His lips purse. “More like reasons to convince you to let them in.”
I squeeze my eyes shut. “Muriel speculated on a hostile takeover.”
“She has a background in corporate finance. She recognized what this was. I wouldn’t call it a hostile takeover, though.
If they did that, the staff would all leave.
émilie would pull out. They’d only have the buildings, which they could construct themselves.
What they want is…” He shrugs. “My guess is that they’re homing in on Eric. ”
“That’s what I told émilie. In Rockton, they harassed him endlessly, implied he wasn’t doing a good enough job. Now they know better.”
“Yes. émilie says their new venture is failing. They likely believe Eric is the key. They can be very simplistic that way. They may recognize what the rest of you bring to the table, but Eric is the Pied Piper. Lure him to their side, and everyone else follows, possibly even émilie.”
“So they’re trying to see whether we’ve bitten off more than we can chew, especially now that we have a baby. New parents who’ve embarked on a massive undertaking might be ripe for a friendly takeover.”
Phil nods. “As you recall, initially, they hoped to recruit Eric for their new venture. But now that Haven’s Rock is established—and their lodge is failing—they’ll offer their assistance here, in return for allowing their residents in, while assuring you that their residents are nothing worse than white-collar criminals, and you can certainly continue offering free spots to those in need. From there, it will escalate.”
“Like it did before. From a sanctuary to a for-profit operation. Except, I would presume, that escalation won’t take decades this time.

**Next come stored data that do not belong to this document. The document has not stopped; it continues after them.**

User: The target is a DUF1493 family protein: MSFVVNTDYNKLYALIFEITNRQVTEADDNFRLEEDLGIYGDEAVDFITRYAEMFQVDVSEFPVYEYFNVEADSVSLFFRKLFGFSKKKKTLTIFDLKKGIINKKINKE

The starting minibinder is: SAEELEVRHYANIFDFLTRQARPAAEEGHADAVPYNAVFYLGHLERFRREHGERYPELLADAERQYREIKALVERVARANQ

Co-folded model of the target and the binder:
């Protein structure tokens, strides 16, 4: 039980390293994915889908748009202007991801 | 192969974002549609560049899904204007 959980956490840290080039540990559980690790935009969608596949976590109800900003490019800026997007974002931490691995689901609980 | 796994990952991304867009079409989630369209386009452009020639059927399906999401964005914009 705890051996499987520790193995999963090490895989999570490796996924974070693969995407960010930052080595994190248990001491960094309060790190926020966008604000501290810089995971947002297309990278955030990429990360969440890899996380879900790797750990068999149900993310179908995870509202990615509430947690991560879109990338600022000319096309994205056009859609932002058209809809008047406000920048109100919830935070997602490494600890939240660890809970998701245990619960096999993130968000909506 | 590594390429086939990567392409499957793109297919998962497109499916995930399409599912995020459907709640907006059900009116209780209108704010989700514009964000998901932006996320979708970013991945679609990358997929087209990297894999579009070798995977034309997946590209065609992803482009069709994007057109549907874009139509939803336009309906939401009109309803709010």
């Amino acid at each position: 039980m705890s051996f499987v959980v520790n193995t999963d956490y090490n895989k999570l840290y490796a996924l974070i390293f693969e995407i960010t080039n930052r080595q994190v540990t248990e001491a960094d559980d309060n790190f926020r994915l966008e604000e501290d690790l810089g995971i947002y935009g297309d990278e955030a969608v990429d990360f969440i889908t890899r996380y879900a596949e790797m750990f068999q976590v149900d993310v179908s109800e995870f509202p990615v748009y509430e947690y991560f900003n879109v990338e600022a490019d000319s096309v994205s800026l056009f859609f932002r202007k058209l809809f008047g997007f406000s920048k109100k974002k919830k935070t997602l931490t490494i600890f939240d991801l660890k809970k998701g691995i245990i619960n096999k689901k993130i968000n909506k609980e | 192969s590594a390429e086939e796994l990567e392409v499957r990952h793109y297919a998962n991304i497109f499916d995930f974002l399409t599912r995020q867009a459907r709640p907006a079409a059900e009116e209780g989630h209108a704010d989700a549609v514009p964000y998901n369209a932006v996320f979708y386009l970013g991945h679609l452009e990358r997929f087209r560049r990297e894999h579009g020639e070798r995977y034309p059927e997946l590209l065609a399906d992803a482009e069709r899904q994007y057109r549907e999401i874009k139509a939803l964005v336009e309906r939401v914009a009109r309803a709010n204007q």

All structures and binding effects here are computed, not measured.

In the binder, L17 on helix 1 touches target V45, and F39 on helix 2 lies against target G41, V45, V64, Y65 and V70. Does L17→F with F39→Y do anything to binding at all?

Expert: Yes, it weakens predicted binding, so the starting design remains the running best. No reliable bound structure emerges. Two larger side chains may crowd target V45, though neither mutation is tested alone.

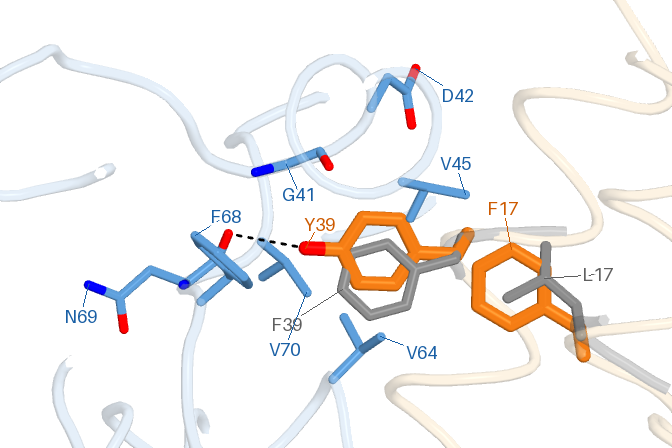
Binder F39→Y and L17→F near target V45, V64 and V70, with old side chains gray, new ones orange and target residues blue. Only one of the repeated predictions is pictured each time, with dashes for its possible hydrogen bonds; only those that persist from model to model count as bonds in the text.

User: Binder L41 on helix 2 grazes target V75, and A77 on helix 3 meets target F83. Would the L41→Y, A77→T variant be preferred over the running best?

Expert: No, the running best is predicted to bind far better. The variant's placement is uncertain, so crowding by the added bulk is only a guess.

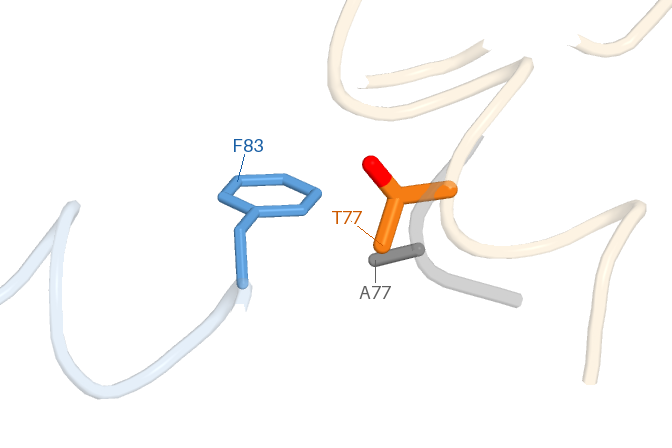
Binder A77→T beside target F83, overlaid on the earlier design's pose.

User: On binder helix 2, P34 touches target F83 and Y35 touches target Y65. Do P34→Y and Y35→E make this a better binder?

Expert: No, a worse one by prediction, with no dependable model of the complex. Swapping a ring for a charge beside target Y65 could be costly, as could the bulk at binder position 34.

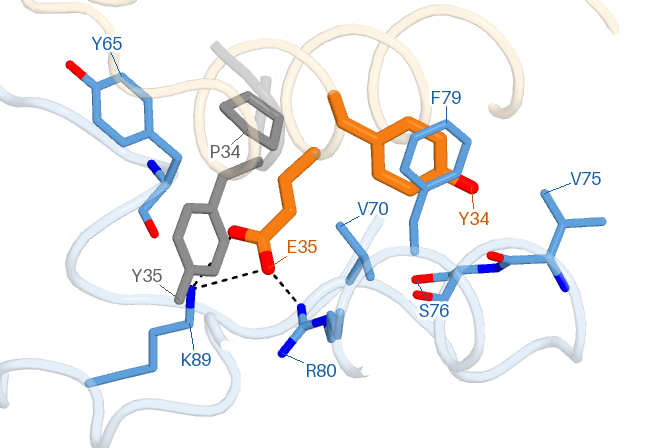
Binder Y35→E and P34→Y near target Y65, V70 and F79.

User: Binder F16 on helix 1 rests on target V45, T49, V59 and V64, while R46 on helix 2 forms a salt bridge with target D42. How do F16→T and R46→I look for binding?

” I scratch behind Storm’s ears. “But what I can’t figure out is the link to the mining camp.
Whoever is in charge of that knew about Haven’s Rock before they moved in.

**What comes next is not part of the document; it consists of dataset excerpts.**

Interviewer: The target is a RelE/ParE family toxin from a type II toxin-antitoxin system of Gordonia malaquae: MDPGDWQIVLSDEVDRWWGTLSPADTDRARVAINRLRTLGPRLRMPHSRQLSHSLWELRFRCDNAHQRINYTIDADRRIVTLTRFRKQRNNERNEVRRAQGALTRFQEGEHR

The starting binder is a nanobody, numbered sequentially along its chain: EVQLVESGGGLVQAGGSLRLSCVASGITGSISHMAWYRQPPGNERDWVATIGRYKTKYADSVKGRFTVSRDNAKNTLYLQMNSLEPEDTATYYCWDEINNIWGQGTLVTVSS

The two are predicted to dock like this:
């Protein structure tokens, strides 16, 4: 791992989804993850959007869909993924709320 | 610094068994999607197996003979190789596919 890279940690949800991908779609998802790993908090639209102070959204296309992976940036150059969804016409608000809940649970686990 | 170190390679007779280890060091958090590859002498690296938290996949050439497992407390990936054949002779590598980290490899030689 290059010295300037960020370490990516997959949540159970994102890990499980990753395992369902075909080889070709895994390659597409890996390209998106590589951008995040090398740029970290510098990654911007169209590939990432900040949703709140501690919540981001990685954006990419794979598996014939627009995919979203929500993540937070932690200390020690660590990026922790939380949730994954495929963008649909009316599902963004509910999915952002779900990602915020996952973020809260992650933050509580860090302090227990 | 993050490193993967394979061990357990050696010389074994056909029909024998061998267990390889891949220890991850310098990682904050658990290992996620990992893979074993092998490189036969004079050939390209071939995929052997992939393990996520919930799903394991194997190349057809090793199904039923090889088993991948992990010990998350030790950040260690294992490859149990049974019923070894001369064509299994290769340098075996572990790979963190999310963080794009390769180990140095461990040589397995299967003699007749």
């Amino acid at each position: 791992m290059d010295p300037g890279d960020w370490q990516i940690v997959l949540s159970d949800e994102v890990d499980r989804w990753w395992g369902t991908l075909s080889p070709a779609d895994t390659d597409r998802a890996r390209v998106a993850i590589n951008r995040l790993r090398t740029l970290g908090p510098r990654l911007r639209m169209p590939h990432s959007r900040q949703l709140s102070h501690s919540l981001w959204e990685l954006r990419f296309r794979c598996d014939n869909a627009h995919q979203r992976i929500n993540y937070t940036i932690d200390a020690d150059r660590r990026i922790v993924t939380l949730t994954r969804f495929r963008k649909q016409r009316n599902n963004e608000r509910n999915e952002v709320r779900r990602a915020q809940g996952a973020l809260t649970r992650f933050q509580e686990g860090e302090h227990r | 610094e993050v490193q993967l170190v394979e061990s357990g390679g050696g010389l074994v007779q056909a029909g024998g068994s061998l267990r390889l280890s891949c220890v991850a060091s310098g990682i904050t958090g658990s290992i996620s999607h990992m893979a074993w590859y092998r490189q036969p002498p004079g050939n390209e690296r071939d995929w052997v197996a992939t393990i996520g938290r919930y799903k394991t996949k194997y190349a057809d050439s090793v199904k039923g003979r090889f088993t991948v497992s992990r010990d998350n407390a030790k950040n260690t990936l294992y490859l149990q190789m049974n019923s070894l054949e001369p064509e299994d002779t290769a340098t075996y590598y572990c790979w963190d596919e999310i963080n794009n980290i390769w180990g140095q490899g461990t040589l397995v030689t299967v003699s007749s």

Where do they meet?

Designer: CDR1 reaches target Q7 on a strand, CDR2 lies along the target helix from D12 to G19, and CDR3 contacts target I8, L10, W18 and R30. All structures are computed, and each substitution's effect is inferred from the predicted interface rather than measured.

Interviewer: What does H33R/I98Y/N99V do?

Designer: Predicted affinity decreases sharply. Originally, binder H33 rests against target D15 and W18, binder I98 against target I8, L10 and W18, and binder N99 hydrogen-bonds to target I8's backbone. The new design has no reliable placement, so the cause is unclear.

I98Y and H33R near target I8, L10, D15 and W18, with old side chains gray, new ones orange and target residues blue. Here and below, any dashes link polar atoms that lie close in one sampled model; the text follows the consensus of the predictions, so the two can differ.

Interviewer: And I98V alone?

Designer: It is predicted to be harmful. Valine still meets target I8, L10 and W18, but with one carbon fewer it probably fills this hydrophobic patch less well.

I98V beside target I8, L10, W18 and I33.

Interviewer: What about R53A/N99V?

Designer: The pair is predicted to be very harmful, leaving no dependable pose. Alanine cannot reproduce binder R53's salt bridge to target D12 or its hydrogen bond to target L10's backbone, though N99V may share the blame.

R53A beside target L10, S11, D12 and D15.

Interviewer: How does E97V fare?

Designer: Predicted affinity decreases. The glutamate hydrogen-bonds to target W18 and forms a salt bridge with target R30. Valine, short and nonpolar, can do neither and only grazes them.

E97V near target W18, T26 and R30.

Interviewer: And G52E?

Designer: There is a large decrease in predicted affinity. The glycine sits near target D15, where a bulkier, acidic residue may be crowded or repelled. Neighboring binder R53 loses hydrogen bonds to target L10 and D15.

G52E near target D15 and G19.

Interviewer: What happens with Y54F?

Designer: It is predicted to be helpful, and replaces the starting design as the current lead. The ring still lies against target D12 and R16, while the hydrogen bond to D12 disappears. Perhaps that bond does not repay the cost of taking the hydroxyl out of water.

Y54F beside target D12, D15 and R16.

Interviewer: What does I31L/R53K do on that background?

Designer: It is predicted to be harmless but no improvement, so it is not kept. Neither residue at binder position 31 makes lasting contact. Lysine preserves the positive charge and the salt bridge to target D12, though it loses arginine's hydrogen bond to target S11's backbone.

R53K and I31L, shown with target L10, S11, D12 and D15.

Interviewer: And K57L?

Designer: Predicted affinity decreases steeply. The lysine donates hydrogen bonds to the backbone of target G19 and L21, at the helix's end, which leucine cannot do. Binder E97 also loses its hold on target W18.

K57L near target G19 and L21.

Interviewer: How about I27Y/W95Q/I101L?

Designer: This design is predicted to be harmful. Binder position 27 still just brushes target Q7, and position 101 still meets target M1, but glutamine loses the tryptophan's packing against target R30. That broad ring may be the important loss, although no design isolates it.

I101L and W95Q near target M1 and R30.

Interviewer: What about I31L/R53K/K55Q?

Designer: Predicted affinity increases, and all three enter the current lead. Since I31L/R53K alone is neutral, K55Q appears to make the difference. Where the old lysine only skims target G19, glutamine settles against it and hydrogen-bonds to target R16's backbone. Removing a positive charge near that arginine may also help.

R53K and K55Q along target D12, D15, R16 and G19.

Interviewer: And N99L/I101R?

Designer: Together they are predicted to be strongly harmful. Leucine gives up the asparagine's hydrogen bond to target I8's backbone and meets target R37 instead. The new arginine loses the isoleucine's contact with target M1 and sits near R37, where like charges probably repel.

Knew exactly what we are. Someone working for them who also works for the old Rockton board? ”
Phil is quiet for a moment. Then he says, “A corporation’s interests often extend beyond a single product or line of products. In some cases, they are somewhere between a hydra and a nesting doll.”
“Many arms, the main body deeply hidden in shell companies.”
“Yes. Rockton brought in money. A great deal of it, from residents with the means and the need to disappear. But Rockton was one project. It wouldn’t have been worth the required corporate structure all by itself.”
“There were other Rocktons?”
He considers. “Likely not in North America. Otherwise, their new version would be running much smoother. I suspect what they have are other variations on the theme.”
“Such as an illegal prison camp?”
He frowns, and I tell him about the mining operation.
“Oh.” He goes into deep-thought mode while I pet Storm. Finally, he says, “I don’t wish to complain, Casey, but how long have you known what that camp truly is?”
“Less than twenty-four hours.”
He exhales. “Thank you. I’d hate to think you had been sitting on this, when I would have immediately seen a potential connection.”
“Well, maybe if we knew that Rockton wasn’t a single project, we’d have seen it sooner ourselves. But if émilie saw the connection, she didn’t tell us. That’s a problem.”